A second-order system is a system whose dynamics can be described by a second-order differential equation. It is commonly represented in the form: \[ \frac{d^2y(t)}{dt^2} + 2\zeta\omega_n \frac{dy(t)}{dt} + \omega_n^2 y(t) = \omega_n^2 u(t) \] where:

• \( y(t) \) is the output of the system,
• \( u(t) \) is the input to the system,
• \( \zeta \) (zeta) is the damping ratio,
• \( \omega_n \) (omega_n) is the natural frequency.

Transfer Function

The transfer function of a second-order system is given by: \[ H(s) = \frac{Y(s)}{U(s)} = \frac{\omega_n^2}{s^2 + 2\zeta\omega_n s + \omega_n^2} \] where \( s \) is the Laplace variable.

Unit Step Response

The unit step response of a second-order system is the output \( y(t) \) when the input \( u(t) \) is a unit step function. The unit step function is defined as: \[ u(t) = \begin{cases} 0 & \text{for } t < 0, \\ 1 & \text{for } t \geq 0. \end{cases} \] The step response depends on the damping ratio \( \zeta \):

• Underdamped (\( 0 < \zeta < 1 \)): The system oscillates before settling to the steady-state value.
• Critically damped (\( \zeta = 1 \)): The system reaches the steady-state value without oscillation in the minimum possible time.
• Overdamped (\( \zeta > 1 \)): The system approaches the steady-state value slowly without oscillation.
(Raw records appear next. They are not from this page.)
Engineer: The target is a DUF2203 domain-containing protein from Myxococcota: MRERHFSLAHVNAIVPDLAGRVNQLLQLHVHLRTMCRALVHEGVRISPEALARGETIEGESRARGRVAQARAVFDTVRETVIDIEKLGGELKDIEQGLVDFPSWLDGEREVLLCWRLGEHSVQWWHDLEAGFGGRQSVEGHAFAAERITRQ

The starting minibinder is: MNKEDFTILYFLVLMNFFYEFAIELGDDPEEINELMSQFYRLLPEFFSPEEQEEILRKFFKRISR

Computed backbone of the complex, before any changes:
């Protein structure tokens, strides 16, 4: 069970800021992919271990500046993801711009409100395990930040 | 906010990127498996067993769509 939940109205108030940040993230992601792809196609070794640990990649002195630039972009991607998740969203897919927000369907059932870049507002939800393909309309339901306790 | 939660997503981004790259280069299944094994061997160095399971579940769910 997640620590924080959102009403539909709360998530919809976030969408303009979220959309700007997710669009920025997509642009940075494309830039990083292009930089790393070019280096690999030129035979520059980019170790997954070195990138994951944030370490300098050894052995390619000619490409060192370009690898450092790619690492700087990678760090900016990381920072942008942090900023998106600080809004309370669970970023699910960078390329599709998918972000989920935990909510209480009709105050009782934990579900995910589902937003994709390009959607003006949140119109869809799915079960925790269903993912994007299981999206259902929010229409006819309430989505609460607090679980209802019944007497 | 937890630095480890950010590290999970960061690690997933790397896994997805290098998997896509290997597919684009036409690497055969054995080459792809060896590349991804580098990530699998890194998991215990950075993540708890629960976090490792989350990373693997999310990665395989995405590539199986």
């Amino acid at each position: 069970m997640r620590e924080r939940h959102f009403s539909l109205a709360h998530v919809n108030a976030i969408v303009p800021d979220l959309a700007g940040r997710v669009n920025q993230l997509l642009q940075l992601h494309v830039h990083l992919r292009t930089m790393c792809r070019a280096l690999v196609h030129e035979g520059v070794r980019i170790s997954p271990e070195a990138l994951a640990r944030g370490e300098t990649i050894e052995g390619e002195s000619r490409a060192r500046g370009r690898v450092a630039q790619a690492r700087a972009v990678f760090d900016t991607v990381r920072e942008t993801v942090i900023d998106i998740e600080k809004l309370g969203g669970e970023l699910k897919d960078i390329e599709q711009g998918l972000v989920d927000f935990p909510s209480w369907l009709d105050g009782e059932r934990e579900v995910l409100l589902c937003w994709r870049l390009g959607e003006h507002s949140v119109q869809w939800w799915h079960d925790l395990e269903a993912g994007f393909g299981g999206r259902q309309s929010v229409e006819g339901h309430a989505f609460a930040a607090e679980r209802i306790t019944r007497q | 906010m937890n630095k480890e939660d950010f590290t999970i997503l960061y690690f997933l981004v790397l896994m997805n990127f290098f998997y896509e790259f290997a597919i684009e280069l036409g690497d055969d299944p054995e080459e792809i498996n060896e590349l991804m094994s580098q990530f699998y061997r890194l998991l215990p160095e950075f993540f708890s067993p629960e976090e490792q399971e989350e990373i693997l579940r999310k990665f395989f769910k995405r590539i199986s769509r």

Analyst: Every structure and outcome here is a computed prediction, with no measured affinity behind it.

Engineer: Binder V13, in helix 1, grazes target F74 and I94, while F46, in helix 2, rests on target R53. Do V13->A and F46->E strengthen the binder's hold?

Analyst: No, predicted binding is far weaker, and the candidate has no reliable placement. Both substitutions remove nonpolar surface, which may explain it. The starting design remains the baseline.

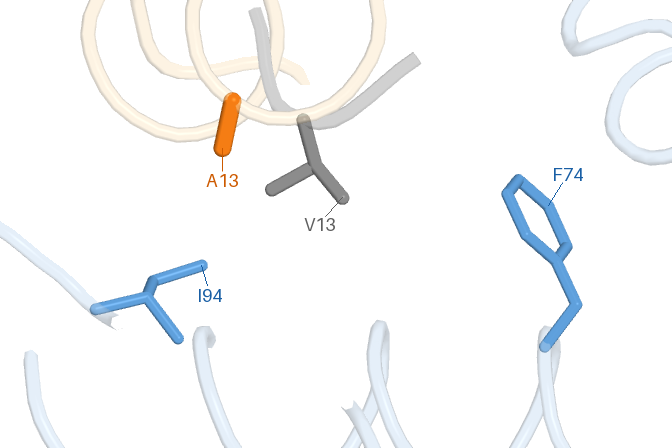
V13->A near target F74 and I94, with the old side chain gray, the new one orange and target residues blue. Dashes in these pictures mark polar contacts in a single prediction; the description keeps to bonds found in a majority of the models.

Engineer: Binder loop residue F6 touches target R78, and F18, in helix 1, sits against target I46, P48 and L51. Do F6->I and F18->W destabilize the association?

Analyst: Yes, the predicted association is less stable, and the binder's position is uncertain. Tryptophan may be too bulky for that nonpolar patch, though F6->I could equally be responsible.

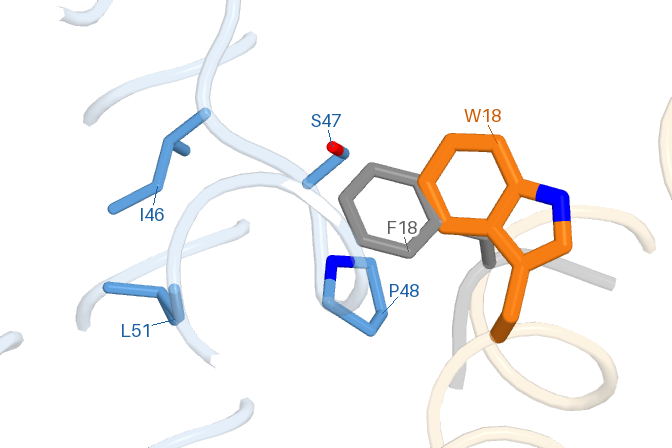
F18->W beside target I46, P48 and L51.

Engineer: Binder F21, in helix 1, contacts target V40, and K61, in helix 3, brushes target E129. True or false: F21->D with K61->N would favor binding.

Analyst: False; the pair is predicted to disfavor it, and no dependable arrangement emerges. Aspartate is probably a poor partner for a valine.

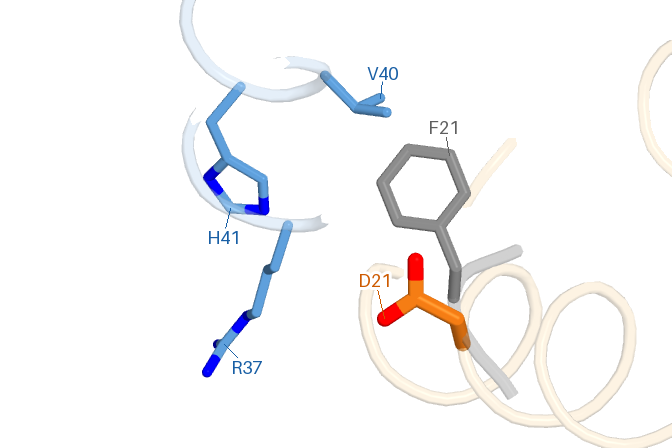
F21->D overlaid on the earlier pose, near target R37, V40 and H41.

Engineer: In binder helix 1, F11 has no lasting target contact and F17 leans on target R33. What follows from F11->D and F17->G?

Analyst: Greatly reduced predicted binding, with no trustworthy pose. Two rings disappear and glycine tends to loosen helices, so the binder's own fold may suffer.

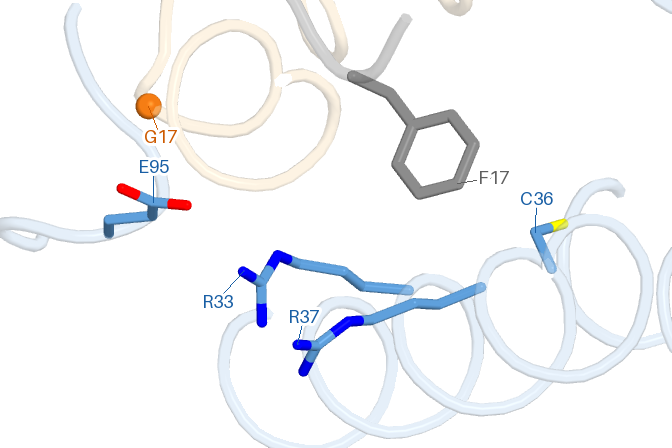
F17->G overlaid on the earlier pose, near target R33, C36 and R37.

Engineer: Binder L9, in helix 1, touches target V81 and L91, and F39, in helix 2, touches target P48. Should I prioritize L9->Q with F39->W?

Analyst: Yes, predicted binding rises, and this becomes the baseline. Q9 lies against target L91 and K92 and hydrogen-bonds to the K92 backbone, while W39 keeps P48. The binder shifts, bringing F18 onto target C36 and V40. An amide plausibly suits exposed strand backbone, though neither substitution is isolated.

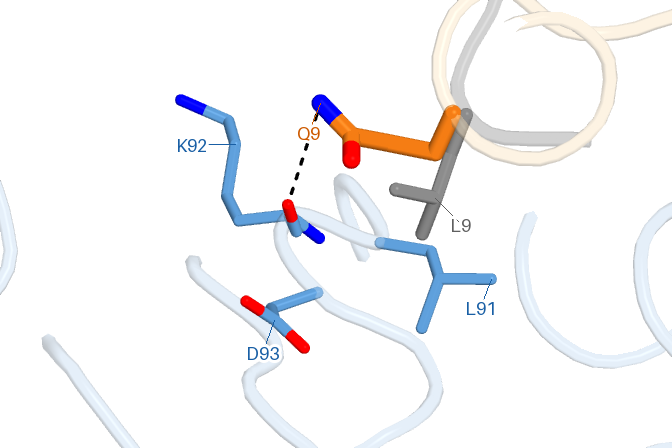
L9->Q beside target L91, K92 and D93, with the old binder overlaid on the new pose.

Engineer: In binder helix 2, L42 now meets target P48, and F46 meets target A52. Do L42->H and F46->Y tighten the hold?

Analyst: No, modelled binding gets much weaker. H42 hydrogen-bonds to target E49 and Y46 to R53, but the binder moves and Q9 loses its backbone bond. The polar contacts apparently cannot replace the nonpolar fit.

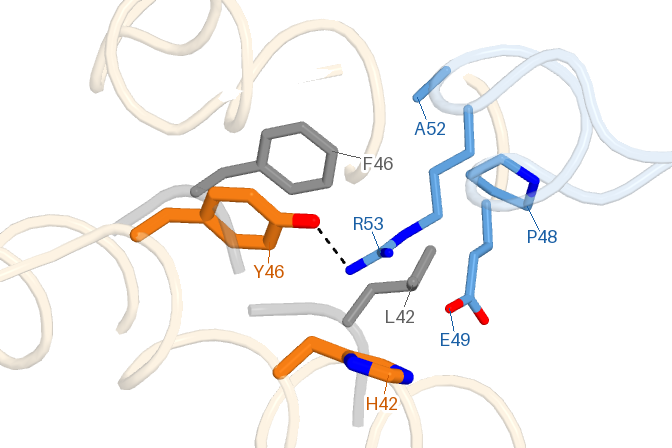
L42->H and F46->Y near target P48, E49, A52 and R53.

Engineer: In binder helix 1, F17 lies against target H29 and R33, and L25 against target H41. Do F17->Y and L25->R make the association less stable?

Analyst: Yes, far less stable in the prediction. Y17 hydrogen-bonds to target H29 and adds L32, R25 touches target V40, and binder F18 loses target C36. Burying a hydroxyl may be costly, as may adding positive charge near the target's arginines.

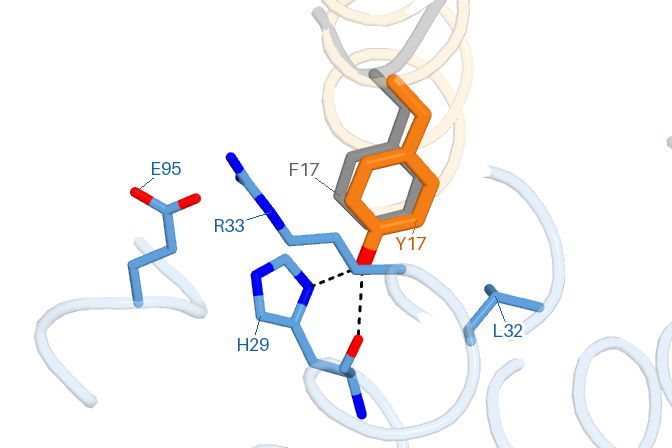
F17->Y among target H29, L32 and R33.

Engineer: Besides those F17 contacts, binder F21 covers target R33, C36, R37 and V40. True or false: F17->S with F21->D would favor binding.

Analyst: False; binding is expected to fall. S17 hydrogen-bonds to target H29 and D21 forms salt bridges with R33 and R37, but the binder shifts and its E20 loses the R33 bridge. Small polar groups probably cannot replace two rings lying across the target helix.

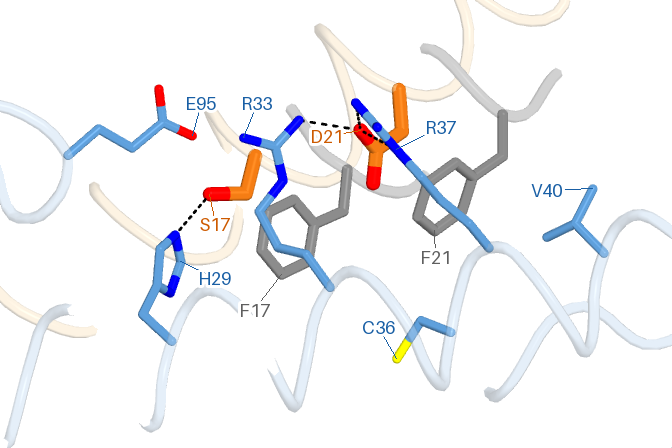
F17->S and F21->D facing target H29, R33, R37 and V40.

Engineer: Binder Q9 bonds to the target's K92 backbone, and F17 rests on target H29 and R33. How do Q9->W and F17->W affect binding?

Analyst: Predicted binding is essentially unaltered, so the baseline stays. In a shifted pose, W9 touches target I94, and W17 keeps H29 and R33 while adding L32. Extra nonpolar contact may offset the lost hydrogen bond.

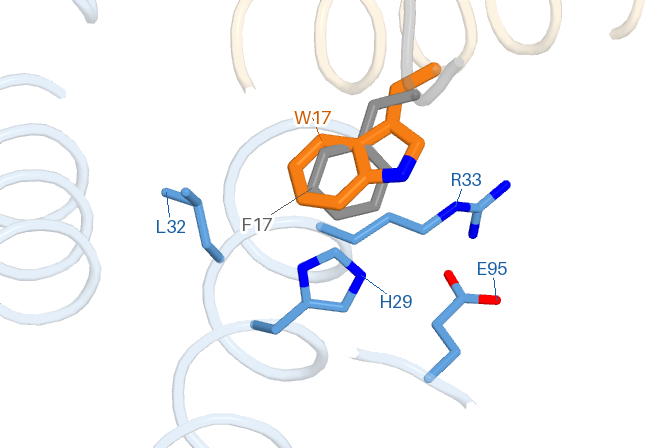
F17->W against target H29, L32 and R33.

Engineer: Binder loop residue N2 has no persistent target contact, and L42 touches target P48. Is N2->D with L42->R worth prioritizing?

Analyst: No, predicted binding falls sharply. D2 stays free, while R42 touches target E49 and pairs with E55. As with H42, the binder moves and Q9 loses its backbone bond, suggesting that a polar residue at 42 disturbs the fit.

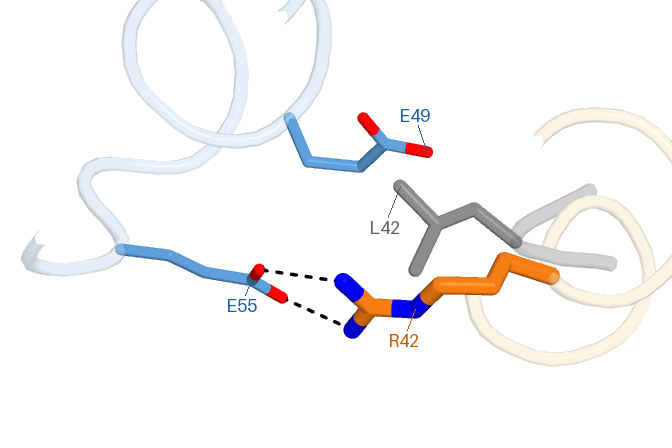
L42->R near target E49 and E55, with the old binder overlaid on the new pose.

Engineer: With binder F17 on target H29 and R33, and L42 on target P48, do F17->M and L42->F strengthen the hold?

Plot of Unit Step Response

Below is a plot of the unit step response for a second-order system with \( \omega_n = 1 \) and different values of \( \zeta \):

Conclusion

The unit step response of a second-order system provides insight into the system's behavior, such as its stability, speed of response, and oscillation characteristics. The damping ratio \( \zeta \) plays a crucial role in determining the nature of the response.